[Stored records]

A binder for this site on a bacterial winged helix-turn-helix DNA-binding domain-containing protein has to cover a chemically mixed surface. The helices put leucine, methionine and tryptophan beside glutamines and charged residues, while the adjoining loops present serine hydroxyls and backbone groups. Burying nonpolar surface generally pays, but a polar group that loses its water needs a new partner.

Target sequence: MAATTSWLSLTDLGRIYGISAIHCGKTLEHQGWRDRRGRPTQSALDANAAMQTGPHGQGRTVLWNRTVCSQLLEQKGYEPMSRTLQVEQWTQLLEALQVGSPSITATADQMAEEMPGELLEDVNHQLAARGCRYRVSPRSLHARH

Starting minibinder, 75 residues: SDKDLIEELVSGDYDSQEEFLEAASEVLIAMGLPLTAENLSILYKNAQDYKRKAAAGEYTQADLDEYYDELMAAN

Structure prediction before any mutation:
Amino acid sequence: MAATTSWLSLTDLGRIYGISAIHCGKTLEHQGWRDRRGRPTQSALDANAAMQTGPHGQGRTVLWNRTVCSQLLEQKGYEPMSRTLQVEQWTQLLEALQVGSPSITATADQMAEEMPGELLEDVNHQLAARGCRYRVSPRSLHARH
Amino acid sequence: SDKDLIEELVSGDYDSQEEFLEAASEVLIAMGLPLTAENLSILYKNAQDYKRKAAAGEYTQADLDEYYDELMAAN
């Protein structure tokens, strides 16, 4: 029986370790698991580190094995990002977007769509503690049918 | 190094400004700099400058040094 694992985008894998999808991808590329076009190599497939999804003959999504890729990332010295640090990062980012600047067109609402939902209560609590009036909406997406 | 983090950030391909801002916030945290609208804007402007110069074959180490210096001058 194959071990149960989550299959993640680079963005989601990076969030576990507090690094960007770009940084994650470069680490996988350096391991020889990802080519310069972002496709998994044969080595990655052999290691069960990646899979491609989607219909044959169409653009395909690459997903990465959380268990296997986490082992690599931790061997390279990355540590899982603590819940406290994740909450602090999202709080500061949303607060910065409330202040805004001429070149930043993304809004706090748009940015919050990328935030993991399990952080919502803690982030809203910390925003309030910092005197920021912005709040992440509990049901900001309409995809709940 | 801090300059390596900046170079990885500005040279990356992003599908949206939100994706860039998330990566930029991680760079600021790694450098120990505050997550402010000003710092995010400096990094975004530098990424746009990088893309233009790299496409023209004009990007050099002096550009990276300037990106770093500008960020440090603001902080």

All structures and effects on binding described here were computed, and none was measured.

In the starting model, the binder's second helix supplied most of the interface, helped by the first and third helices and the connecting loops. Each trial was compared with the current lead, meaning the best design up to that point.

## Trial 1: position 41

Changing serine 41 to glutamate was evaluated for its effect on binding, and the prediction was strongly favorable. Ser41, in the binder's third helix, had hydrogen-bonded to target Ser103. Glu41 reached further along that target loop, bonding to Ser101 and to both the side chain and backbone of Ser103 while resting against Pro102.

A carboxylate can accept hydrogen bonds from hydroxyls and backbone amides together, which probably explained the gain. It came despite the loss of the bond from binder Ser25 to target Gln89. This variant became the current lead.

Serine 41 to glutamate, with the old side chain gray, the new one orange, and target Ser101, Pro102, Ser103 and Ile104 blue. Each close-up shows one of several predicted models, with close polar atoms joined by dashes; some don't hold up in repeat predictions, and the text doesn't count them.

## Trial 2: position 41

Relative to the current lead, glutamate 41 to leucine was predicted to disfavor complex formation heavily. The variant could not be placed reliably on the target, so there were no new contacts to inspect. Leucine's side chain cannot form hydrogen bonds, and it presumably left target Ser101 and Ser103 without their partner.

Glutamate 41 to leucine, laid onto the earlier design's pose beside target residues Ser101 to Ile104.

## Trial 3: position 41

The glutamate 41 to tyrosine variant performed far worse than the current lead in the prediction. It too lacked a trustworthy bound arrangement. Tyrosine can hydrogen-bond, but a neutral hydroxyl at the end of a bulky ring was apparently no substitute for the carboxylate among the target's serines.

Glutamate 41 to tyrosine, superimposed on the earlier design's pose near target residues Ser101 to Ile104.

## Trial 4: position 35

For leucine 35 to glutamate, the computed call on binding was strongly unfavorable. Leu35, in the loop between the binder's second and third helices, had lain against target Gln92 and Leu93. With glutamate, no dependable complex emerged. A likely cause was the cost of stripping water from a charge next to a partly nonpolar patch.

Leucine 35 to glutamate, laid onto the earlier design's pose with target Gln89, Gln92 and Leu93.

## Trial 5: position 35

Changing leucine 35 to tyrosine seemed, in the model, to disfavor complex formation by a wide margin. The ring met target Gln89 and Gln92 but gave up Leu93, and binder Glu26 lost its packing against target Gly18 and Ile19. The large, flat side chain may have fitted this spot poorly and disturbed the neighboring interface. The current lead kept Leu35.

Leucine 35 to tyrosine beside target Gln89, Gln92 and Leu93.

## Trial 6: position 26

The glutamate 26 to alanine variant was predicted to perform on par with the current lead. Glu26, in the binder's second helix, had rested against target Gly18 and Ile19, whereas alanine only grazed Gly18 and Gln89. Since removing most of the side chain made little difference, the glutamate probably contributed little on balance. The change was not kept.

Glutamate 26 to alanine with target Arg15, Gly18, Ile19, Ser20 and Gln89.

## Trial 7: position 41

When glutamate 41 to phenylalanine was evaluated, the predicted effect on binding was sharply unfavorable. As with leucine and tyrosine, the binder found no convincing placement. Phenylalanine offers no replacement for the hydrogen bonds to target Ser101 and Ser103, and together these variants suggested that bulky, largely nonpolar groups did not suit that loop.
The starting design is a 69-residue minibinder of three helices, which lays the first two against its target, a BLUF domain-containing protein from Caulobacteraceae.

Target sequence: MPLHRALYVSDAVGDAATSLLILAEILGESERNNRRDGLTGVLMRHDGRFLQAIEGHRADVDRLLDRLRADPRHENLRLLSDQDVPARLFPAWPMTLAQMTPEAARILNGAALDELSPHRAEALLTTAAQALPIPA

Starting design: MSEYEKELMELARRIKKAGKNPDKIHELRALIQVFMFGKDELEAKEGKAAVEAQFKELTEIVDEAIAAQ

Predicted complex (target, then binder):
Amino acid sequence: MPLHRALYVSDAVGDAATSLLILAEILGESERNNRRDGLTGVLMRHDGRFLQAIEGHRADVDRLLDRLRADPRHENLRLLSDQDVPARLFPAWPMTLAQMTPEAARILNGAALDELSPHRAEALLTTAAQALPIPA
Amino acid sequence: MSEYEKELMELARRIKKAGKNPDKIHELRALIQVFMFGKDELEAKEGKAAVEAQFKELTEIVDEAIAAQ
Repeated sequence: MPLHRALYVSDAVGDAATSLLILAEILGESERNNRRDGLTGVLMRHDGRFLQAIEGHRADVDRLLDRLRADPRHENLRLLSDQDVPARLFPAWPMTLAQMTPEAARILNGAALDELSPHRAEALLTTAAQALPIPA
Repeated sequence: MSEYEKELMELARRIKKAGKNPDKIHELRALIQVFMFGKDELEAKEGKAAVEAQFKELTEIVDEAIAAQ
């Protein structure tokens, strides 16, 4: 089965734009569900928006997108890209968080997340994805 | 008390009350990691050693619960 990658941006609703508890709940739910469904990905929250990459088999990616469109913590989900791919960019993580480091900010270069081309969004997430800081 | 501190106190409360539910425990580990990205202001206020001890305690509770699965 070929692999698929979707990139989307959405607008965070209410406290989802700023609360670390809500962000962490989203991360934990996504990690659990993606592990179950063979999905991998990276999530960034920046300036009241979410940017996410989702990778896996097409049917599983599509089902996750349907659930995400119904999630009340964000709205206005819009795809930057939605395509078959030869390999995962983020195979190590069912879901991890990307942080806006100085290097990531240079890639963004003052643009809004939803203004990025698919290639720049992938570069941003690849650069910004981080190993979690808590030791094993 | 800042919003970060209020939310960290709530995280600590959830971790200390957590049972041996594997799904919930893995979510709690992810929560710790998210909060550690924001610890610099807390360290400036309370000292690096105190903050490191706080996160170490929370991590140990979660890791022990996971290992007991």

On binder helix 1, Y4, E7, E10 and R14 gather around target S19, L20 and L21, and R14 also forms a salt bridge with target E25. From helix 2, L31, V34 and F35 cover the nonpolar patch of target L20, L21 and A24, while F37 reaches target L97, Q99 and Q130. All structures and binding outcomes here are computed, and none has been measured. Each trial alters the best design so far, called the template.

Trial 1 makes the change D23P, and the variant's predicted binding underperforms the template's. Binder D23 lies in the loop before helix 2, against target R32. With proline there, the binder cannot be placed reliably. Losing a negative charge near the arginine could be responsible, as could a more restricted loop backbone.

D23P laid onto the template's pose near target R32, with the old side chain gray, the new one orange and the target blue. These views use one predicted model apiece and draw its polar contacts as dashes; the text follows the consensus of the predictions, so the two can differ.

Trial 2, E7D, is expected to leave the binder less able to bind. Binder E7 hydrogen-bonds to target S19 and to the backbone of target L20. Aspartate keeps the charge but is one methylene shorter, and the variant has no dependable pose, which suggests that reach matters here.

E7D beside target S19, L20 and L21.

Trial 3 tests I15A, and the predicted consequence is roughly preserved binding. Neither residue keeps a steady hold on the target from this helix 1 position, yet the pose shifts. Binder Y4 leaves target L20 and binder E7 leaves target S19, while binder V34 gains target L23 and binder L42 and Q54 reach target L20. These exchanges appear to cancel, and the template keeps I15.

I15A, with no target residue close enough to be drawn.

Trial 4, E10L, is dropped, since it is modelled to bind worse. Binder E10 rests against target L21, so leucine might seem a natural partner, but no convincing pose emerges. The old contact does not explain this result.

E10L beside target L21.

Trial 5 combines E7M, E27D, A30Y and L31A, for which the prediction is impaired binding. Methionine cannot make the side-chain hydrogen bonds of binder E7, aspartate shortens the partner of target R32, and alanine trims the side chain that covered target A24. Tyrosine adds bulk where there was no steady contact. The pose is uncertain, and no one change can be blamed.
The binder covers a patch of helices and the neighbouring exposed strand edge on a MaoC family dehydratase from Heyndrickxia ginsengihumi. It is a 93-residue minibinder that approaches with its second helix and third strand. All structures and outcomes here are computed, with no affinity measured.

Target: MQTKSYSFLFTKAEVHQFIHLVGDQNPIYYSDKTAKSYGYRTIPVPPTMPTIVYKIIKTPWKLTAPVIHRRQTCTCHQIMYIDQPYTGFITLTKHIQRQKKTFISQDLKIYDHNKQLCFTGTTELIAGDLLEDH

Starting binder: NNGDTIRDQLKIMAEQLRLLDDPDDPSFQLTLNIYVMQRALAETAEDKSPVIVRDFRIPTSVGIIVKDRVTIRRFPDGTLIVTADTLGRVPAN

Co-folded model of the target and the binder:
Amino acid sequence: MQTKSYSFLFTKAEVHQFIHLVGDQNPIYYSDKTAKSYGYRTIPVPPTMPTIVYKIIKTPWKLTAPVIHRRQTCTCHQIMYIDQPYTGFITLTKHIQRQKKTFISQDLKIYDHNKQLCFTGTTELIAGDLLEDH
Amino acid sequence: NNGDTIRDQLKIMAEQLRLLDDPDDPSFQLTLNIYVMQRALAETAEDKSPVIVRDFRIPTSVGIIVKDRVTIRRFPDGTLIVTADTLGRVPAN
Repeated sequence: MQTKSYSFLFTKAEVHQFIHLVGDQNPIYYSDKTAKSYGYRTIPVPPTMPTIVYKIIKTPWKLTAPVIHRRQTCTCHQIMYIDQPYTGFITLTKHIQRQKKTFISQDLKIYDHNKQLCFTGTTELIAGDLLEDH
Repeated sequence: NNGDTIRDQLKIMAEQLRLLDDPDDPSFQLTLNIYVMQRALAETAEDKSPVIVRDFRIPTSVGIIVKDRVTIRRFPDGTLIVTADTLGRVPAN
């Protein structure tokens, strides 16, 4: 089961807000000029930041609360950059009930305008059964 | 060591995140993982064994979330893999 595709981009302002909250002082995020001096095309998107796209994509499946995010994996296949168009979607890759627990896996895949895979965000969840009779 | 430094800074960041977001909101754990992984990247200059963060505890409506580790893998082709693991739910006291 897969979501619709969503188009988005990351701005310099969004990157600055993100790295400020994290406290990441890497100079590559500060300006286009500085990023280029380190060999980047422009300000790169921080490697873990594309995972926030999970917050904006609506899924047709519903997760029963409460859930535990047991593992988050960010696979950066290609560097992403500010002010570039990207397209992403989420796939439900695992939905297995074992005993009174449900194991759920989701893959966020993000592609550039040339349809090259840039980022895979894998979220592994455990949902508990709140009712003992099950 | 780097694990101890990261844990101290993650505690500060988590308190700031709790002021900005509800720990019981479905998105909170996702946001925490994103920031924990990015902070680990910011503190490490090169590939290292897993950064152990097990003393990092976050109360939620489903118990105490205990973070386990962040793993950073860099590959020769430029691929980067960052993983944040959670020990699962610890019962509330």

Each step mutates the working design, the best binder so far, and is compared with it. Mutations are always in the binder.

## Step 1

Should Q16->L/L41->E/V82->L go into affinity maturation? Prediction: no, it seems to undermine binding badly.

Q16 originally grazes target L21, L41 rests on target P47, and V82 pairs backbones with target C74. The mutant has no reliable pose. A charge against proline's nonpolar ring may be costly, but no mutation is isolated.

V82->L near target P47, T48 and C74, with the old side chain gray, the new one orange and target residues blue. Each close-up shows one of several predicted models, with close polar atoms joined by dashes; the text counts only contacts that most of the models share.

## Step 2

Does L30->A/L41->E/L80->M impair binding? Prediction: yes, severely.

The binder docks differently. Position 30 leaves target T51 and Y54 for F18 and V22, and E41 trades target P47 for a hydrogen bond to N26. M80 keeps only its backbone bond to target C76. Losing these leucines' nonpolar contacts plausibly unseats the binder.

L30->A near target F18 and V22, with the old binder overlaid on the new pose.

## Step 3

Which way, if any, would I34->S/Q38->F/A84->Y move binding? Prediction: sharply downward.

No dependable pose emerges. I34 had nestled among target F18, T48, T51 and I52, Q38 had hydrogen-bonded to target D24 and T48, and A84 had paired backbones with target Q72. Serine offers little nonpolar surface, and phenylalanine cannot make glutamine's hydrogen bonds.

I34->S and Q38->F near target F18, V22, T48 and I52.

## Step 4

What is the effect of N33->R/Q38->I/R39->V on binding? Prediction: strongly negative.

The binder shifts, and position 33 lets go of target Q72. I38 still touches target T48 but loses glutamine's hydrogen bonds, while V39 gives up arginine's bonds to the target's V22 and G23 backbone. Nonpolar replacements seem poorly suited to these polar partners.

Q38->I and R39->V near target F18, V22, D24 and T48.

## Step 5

- What needs to be done: Provide the count of lines in the records above that hold the word "MSEYEKELMELARRIKKAGKNPDKIHELRALIQVFMFGKDELEAKEGKAAVEAQFKELTEIVDEAIAAQ", with no other text.

- Solution to the exercise: 3